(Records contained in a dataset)
+-------+
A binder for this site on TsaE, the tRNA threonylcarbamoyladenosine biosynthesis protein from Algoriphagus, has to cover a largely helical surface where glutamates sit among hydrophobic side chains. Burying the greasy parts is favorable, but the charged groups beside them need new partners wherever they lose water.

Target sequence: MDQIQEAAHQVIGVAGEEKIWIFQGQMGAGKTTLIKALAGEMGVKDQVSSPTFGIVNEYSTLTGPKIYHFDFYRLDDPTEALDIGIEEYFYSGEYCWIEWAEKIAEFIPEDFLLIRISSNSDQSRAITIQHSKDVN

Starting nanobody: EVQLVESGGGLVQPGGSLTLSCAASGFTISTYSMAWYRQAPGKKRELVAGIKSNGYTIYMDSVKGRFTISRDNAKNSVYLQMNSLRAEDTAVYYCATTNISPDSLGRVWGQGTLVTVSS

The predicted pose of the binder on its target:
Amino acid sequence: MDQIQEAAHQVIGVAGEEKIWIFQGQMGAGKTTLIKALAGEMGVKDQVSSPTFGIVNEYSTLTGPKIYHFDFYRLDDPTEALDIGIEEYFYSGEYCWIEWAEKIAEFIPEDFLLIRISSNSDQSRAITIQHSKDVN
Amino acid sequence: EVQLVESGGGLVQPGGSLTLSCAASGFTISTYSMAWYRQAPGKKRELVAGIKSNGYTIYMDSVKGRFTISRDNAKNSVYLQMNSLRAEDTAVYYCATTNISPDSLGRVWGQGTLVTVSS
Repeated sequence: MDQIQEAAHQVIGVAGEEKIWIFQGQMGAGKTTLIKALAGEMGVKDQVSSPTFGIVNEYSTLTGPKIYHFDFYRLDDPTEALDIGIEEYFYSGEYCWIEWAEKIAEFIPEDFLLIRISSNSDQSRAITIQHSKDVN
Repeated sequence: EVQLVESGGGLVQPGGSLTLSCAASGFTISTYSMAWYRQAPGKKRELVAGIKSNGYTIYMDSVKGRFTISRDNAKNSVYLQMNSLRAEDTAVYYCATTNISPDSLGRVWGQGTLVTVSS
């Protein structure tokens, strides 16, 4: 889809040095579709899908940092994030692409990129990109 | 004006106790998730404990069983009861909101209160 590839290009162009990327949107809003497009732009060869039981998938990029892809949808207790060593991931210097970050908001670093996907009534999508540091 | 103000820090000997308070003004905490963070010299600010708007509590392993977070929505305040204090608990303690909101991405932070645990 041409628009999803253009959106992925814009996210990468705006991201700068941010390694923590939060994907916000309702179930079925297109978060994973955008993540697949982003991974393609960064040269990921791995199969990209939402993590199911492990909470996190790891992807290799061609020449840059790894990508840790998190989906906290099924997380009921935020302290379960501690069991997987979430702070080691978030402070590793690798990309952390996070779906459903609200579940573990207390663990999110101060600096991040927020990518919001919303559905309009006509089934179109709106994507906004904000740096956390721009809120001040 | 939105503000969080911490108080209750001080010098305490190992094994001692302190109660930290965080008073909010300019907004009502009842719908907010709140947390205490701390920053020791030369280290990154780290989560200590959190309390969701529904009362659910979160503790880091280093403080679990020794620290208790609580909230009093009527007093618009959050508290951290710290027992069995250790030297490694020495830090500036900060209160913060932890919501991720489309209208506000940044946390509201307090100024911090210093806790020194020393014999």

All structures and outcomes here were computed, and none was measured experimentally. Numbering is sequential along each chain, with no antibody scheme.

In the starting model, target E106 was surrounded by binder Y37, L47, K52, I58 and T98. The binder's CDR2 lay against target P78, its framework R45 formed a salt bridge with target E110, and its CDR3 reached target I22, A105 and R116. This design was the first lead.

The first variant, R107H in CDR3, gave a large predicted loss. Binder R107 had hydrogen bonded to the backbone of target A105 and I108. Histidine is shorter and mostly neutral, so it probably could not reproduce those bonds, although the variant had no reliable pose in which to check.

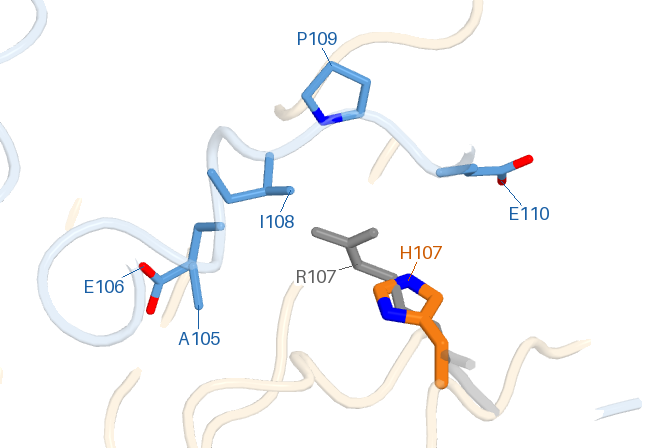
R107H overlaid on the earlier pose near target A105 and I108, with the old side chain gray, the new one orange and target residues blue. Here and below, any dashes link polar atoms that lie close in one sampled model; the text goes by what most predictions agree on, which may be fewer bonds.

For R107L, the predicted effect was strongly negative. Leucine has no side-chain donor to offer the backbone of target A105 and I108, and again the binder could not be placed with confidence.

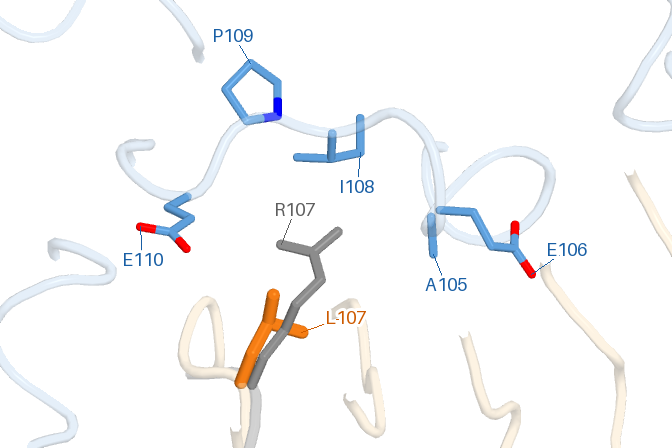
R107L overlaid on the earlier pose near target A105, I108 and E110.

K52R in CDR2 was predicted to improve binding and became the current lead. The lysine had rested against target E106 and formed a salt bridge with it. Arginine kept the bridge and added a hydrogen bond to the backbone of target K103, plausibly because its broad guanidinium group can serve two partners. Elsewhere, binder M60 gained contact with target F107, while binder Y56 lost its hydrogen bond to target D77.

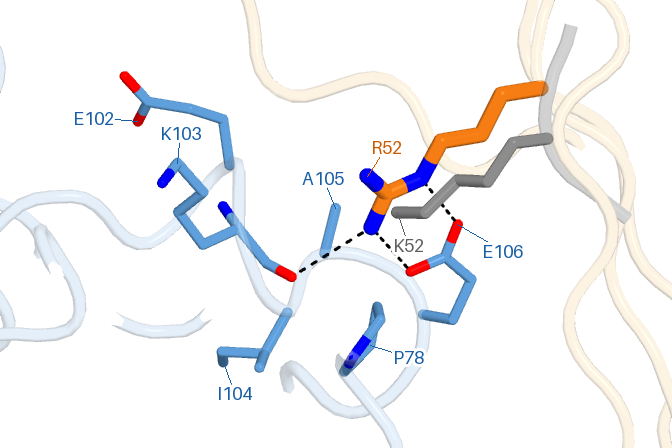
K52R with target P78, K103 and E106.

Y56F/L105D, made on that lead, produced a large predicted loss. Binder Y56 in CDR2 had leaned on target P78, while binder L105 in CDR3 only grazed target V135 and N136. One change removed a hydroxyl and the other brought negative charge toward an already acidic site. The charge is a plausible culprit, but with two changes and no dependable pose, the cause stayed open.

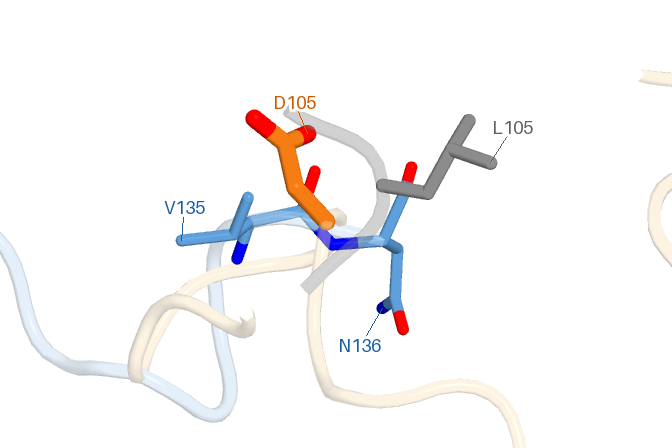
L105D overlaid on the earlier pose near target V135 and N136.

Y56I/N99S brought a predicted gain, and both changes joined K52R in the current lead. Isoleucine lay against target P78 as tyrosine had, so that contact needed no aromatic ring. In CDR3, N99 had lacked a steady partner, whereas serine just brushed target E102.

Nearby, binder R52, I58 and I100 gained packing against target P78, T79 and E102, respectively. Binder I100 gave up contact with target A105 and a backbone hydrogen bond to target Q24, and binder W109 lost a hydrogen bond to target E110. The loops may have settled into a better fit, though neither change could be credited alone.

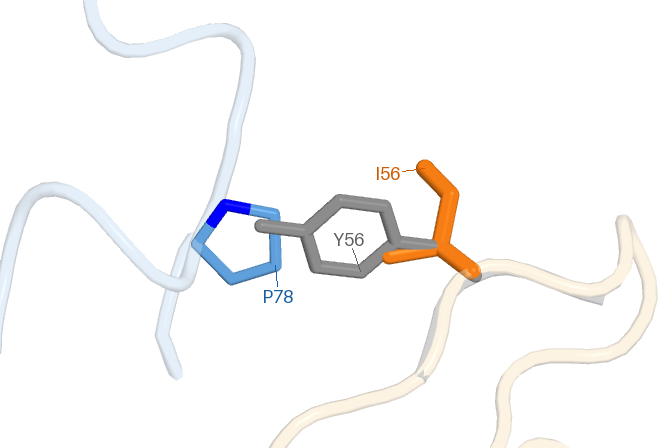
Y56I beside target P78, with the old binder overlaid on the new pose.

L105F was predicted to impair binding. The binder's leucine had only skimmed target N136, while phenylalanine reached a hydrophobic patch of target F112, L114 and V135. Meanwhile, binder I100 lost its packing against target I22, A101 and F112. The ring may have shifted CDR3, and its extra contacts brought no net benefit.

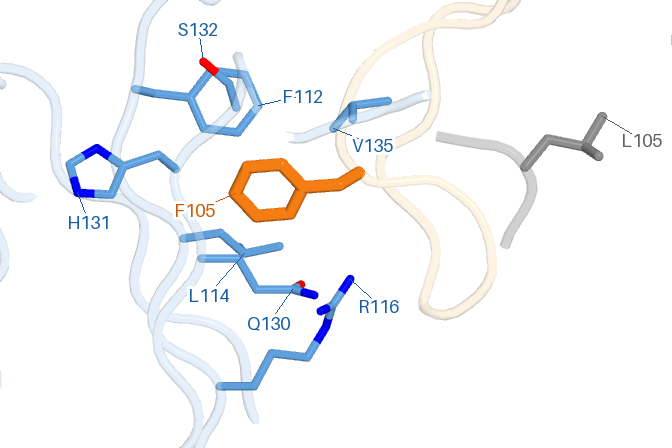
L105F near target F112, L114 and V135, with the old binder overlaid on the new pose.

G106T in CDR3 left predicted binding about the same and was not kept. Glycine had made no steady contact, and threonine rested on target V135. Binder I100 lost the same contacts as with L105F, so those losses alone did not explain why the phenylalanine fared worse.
+-------+
* [What to do]:
Where does the word "Repeated" occur in the records? Return every line that holds it.

* [Answer to the exercise]:
Repeated sequence: MDQIQEAAHQVIGVAGEEKIWIFQGQMGAGKTTLIKALAGEMGVKDQVSSPTFGIVNEYSTLTGPKIYHFDFYRLDDPTEALDIGIEEYFYSGEYCWIEWAEKIAEFIPEDFLLIRISSNSDQSRAITIQHSKDVN
Repeated sequence: EVQLVESGGGLVQPGGSLTLSCAASGFTISTYSMAWYRQAPGKKRELVAGIKSNGYTIYMDSVKGRFTISRDNAKNSVYLQMNSLRAEDTAVYYCATTNISPDSLGRVWGQGTLVTVSS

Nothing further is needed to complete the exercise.